Data entries:
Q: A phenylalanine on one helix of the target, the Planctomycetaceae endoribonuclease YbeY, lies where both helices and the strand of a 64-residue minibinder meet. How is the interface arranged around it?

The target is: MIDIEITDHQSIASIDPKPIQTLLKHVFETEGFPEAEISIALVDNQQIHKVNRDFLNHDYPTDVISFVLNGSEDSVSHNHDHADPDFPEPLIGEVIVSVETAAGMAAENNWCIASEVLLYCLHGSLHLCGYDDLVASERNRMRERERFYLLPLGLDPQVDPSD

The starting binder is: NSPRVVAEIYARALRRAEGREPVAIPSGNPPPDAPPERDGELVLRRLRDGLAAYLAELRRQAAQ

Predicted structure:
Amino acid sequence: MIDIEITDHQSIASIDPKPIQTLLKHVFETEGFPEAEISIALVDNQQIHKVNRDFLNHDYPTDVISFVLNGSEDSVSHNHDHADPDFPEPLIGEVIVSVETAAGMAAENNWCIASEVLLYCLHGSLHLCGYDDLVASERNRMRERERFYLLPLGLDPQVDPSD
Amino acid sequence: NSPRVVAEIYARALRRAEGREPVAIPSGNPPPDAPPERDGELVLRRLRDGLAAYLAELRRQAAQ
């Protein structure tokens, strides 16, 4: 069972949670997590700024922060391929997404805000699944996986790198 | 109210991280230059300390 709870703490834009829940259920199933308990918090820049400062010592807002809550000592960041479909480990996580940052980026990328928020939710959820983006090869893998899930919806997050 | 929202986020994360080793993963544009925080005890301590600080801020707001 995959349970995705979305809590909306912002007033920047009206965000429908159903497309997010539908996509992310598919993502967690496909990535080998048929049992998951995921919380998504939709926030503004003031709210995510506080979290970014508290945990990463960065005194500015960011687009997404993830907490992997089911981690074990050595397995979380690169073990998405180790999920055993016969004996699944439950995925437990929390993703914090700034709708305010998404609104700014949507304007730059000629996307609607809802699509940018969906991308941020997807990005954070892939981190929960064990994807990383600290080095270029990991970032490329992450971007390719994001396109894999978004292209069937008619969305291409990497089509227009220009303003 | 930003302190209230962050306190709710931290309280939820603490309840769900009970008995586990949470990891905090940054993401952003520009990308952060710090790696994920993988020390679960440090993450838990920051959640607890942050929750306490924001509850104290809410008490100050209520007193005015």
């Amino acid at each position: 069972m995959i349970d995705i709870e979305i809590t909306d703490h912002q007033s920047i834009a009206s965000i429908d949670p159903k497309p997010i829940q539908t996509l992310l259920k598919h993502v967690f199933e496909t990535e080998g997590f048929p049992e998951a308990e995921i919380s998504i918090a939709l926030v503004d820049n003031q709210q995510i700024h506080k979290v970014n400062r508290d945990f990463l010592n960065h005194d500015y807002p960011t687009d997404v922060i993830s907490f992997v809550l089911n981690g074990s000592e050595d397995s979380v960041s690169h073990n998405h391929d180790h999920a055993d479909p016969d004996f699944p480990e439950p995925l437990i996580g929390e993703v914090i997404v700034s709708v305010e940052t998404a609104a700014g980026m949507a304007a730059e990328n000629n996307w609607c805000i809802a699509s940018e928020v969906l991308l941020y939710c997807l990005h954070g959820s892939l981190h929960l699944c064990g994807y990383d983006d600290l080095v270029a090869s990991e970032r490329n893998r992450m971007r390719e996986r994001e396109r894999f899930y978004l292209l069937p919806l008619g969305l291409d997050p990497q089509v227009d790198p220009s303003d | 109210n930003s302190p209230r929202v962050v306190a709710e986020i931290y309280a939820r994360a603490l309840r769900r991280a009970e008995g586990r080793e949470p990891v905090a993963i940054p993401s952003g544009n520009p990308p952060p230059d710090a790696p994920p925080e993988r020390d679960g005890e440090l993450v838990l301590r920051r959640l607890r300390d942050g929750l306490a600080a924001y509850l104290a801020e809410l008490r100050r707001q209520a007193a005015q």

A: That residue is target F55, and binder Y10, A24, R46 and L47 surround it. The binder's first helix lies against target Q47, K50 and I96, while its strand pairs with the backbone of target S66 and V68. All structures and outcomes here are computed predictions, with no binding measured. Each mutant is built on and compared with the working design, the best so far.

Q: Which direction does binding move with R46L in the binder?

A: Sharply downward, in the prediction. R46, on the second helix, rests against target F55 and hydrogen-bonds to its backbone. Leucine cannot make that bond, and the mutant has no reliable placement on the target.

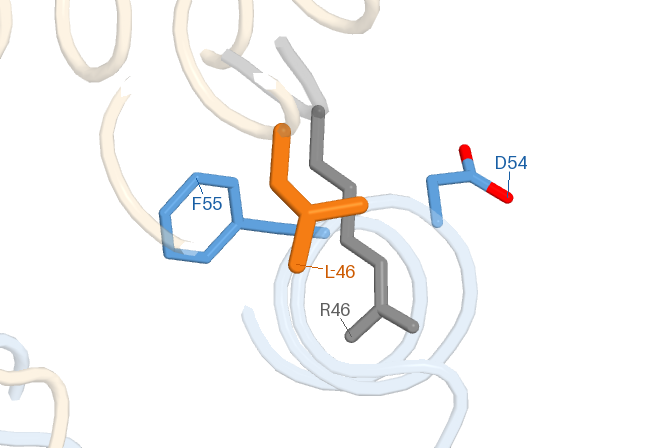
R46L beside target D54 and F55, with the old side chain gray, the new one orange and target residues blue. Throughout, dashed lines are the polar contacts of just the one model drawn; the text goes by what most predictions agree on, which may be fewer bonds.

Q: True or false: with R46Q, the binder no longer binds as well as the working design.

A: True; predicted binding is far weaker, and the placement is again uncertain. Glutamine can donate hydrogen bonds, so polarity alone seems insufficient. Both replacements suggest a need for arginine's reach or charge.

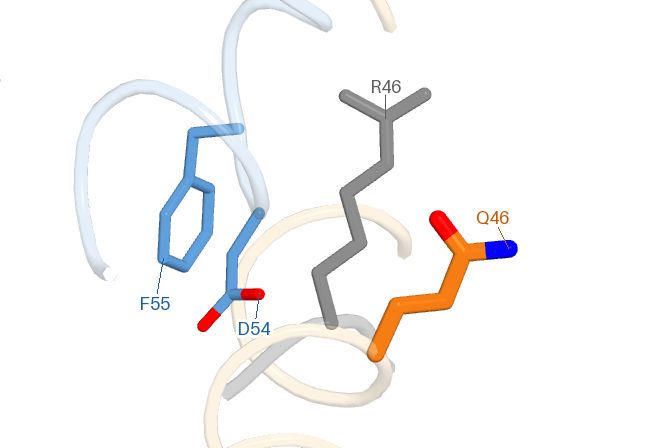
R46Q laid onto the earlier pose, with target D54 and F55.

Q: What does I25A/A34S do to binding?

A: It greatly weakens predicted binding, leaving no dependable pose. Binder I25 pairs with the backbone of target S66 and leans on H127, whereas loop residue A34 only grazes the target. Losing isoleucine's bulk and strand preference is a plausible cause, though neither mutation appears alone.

= Task description =
Pictures don't belong in the copy. Transcribe every record exactly as it appears.

= Task result =
Q: A phenylalanine on one helix of the target, the Planctomycetaceae endoribonuclease YbeY, lies where both helices and the strand of a 64-residue minibinder meet. How is the interface arranged around it?

The target is: MIDIEITDHQSIASIDPKPIQTLLKHVFETEGFPEAEISIALVDNQQIHKVNRDFLNHDYPTDVISFVLNGSEDSVSHNHDHADPDFPEPLIGEVIVSVETAAGMAAENNWCIASEVLLYCLHGSLHLCGYDDLVASERNRMRERERFYLLPLGLDPQVDPSD

The starting binder is: NSPRVVAEIYARALRRAEGREPVAIPSGNPPPDAPPERDGELVLRRLRDGLAAYLAELRRQAAQ

Predicted structure:
Amino acid sequence: MIDIEITDHQSIASIDPKPIQTLLKHVFETEGFPEAEISIALVDNQQIHKVNRDFLNHDYPTDVISFVLNGSEDSVSHNHDHADPDFPEPLIGEVIVSVETAAGMAAENNWCIASEVLLYCLHGSLHLCGYDDLVASERNRMRERERFYLLPLGLDPQVDPSD
Amino acid sequence: NSPRVVAEIYARALRRAEGREPVAIPSGNPPPDAPPERDGELVLRRLRDGLAAYLAELRRQAAQ
């Protein structure tokens, strides 16, 4: 069972949670997590700024922060391929997404805000699944996986790198 | 109210991280230059300390 709870703490834009829940259920199933308990918090820049400062010592807002809550000592960041479909480990996580940052980026990328928020939710959820983006090869893998899930919806997050 | 929202986020994360080793993963544009925080005890301590600080801020707001 995959349970995705979305809590909306912002007033920047009206965000429908159903497309997010539908996509992310598919993502967690496909990535080998048929049992998951995921919380998504939709926030503004003031709210995510506080979290970014508290945990990463960065005194500015960011687009997404993830907490992997089911981690074990050595397995979380690169073990998405180790999920055993016969004996699944439950995925437990929390993703914090700034709708305010998404609104700014949507304007730059000629996307609607809802699509940018969906991308941020997807990005954070892939981190929960064990994807990383600290080095270029990991970032490329992450971007390719994001396109894999978004292209069937008619969305291409990497089509227009220009303003 | 930003302190209230962050306190709710931290309280939820603490309840769900009970008995586990949470990891905090940054993401952003520009990308952060710090790696994920993988020390679960440090993450838990920051959640607890942050929750306490924001509850104290809410008490100050209520007193005015």
């Amino acid at each position: 069972m995959i349970d995705i709870e979305i809590t909306d703490h912002q007033s920047i834009a009206s965000i429908d949670p159903k497309p997010i829940q539908t996509l992310l259920k598919h993502v967690f199933e496909t990535e080998g997590f048929p049992e998951a308990e995921i919380s998504i918090a939709l926030v503004d820049n003031q709210q995510i700024h506080k979290v970014n400062r508290d945990f990463l010592n960065h005194d500015y807002p960011t687009d997404v922060i993830s907490f992997v809550l089911n981690g074990s000592e050595d397995s979380v960041s690169h073990n998405h391929d180790h999920a055993d479909p016969d004996f699944p480990e439950p995925l437990i996580g929390e993703v914090i997404v700034s709708v305010e940052t998404a609104a700014g980026m949507a304007a730059e990328n000629n996307w609607c805000i809802a699509s940018e928020v969906l991308l941020y939710c997807l990005h954070g959820s892939l981190h929960l699944c064990g994807y990383d983006d600290l080095v270029a090869s990991e970032r490329n893998r992450m971007r390719e996986r994001e396109r894999f899930y978004l292209l069937p919806l008619g969305l291409d997050p990497q089509v227009d790198p220009s303003d | 109210n930003s302190p209230r929202v962050v306190a709710e986020i931290y309280a939820r994360a603490l309840r769900r991280a009970e008995g586990r080793e949470p990891v905090a993963i940054p993401s952003g544009n520009p990308p952060p230059d710090a790696p994920p925080e993988r020390d679960g005890e440090l993450v838990l301590r920051r959640l607890r300390d942050g929750l306490a600080a924001y509850l104290a801020e809410l008490r100050r707001q209520a007193a005015q």

A: That residue is target F55, and binder Y10, A24, R46 and L47 surround it. The binder's first helix lies against target Q47, K50 and I96, while its strand pairs with the backbone of target S66 and V68. All structures and outcomes here are computed predictions, with no binding measured. Each mutant is built on and compared with the working design, the best so far.

Q: Which direction does binding move with R46L in the binder?

A: Sharply downward, in the prediction. R46, on the second helix, rests against target F55 and hydrogen-bonds to its backbone. Leucine cannot make that bond, and the mutant has no reliable placement on the target.

R46L beside target D54 and F55, with the old side chain gray, the new one orange and target residues blue. Throughout, dashed lines are the polar contacts of just the one model drawn; the text goes by what most predictions agree on, which may be fewer bonds.

Q: True or false: with R46Q, the binder no longer binds as well as the working design.

A: True; predicted binding is far weaker, and the placement is again uncertain. Glutamine can donate hydrogen bonds, so polarity alone seems insufficient. Both replacements suggest a need for arginine's reach or charge.

R46Q laid onto the earlier pose, with target D54 and F55.

Q: What does I25A/A34S do to binding?

A: It greatly weakens predicted binding, leaving no dependable pose. Binder I25 pairs with the backbone of target S66 and leans on H127, whereas loop residue A34 only grazes the target. Losing isoleucine's bulk and strand preference is a plausible cause, though neither mutation appears alone.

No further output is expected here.